The study, Ukranian Lubricants Market – 2004, pegged demand at 412,000 tons last year. That volume represents an increase of 2 percent from 2003. It also accounts for 7 percent of demand for all of Europe.

But despite its appetite for lubes, Ukraine exercises little muscle when it comes to making them. The country produced just 222,000 tons in 2004, and that was 16 percent more than the previous year.

Lubricants Marketing Studio Director Volodymyr Svyatnenko blamed the situation on the countrys base oil market.

The main problem is a deficit of base oils, he told Lube Report, noting that Ukraine has but a single base oil producer, Ukrtatnafta, which operates a plant in Kremenchug. That plant has capacity to make 380,000 tons per year of API Group I oils, but Ukrtatnafta uses much of the volume to make its own bulk lubricants and exports much of what is left.

Only a small part of Ukrtatnaftas base oils are available to independent manufacturers in Ukraine, Svyatnenko said. In addition, it has not been practical to bring Russian base oils here. Instead, Russia sent finished lubricants, and these products as well as Ukrtatnaftas undercut Ukrainian independents on price. Consequently, the country makes scant use of its lube blending capacity, estimated by Lubricants Marketing Studio to be 750,000 tons per year.

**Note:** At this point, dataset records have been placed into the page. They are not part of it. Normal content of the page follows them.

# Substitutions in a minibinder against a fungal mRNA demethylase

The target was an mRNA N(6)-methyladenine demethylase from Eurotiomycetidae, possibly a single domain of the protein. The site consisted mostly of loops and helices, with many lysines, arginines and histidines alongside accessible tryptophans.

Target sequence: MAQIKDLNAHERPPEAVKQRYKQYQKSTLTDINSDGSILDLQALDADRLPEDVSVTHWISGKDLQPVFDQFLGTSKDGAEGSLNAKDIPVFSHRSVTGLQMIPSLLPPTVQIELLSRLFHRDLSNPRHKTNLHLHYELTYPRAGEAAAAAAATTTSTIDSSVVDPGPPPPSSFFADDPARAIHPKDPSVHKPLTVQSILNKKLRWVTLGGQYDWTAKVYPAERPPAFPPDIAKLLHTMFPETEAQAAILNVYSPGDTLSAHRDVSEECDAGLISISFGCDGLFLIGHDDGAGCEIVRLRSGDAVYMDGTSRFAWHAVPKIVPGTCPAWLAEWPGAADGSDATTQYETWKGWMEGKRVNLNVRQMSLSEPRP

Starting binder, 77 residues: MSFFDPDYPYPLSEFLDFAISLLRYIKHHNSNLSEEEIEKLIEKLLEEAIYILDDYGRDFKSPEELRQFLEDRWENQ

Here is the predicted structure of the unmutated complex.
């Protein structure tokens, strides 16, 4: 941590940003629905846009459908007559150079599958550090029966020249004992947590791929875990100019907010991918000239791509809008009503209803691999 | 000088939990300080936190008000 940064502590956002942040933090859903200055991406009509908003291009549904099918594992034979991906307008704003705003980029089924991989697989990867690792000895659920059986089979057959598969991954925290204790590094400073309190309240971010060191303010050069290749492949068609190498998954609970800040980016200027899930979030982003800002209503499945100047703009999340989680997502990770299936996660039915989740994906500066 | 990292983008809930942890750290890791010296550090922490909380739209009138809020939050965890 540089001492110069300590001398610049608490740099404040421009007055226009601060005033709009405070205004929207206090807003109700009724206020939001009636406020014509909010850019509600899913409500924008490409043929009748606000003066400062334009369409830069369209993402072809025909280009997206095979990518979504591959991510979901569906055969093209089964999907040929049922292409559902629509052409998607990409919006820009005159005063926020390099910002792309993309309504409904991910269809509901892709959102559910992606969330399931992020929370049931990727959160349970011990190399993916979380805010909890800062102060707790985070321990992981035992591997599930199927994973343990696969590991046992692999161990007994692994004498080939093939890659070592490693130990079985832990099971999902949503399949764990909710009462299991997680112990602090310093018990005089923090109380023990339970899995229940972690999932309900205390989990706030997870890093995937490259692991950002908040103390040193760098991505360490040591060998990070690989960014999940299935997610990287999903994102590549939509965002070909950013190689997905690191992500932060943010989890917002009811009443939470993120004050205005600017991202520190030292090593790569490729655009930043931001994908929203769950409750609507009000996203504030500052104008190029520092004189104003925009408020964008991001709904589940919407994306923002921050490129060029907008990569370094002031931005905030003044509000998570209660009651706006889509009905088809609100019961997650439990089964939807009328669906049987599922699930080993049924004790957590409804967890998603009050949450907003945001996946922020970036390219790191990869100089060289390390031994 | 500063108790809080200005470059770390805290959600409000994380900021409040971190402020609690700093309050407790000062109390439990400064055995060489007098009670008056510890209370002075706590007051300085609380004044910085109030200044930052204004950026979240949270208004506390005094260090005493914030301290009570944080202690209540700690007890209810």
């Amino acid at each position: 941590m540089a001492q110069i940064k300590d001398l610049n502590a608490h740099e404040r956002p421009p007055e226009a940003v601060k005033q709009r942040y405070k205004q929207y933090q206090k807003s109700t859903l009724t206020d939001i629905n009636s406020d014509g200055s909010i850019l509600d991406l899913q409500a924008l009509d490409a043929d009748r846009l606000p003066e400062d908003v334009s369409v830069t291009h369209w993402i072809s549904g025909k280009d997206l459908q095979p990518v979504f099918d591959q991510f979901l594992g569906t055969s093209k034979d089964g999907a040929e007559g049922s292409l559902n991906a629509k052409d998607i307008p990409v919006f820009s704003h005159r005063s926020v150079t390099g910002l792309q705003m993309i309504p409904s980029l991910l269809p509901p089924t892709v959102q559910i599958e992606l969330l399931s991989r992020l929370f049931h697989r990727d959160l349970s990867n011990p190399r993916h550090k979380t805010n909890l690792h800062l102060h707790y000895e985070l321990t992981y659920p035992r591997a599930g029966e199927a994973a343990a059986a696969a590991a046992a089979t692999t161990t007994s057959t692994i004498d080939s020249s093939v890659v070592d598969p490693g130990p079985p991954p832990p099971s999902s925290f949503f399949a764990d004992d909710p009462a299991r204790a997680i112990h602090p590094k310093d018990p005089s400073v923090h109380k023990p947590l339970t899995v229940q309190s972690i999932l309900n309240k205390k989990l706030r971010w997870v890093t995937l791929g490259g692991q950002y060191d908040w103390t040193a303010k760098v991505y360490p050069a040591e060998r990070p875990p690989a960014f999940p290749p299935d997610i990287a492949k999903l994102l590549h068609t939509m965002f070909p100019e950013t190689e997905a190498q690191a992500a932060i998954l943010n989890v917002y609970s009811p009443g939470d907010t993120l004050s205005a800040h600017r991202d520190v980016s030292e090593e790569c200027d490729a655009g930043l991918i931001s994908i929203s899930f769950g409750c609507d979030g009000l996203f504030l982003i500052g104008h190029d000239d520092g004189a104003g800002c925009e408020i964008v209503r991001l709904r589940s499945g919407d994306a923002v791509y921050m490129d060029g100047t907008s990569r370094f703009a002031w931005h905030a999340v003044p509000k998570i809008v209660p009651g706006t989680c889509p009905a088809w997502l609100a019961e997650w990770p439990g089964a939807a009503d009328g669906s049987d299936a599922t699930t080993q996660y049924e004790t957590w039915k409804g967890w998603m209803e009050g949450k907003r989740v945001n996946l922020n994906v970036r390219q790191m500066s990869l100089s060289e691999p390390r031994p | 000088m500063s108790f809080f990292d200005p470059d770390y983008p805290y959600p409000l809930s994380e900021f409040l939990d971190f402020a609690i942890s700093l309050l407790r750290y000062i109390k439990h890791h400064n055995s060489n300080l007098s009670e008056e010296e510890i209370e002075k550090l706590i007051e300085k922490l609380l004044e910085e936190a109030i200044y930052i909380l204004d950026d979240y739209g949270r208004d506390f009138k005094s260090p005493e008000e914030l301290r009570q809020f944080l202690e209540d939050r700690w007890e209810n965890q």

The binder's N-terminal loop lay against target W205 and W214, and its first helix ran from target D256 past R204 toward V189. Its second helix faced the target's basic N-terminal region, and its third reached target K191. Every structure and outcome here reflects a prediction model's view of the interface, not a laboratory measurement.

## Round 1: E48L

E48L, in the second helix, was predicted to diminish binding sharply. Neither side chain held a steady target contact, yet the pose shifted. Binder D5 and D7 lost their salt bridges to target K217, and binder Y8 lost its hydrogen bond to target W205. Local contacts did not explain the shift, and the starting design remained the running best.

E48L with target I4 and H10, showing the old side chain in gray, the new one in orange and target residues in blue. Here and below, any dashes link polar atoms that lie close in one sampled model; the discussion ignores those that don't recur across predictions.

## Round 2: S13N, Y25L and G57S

The firms study found that Ukrtatnafta holds a 34-percent chunk of the finished lube market. Russian refiners Lukoil, Yukos and Slavneft claim another 25 percent. Ukrainian independent Azmol has a 9 percent market share to rank a distant third behind Lukoils 17 percent. Besides Azmol, there are only some 20 blenders of finished lubricants in Ukraine.

Lubricants Marketing Studio said there are nearly 160 brands of finished lubes competing in Ukraine, most of them imported by small trading firms targeting the premium segment of the automotive market.

The large number of participants in the market creates intense competition, the firm said, yet indicates strong perceived business potential in this segment. Importers stay in the high end of the market because they cannot compete on price with products from the Ukraine and the rest of the former Soviet Union. Bulk oils accounted for 74 percent of total lube demand in 2004, compared to just 26 percent for packaged products.

Of total volume of lubes demanded in 2004, 55 percent were automotive oils, 39 percent were industrial oils and 6 percent were greases.

The quality of lubricants used in Ukraine is generally low. For example, Svyatnenko said, most of the passenger car motor oils consumed in 2004 were equivalent to API SE, while most diesel oils were API CB or CC. Nevertheless, demand has begun shifting to higher quality products as the country begins to replace old vehicles and out-of-date equipment.

I think the situation will start to change significantly in the near future, Svyatnenko said. At the same time, his firm projects volume to decrease.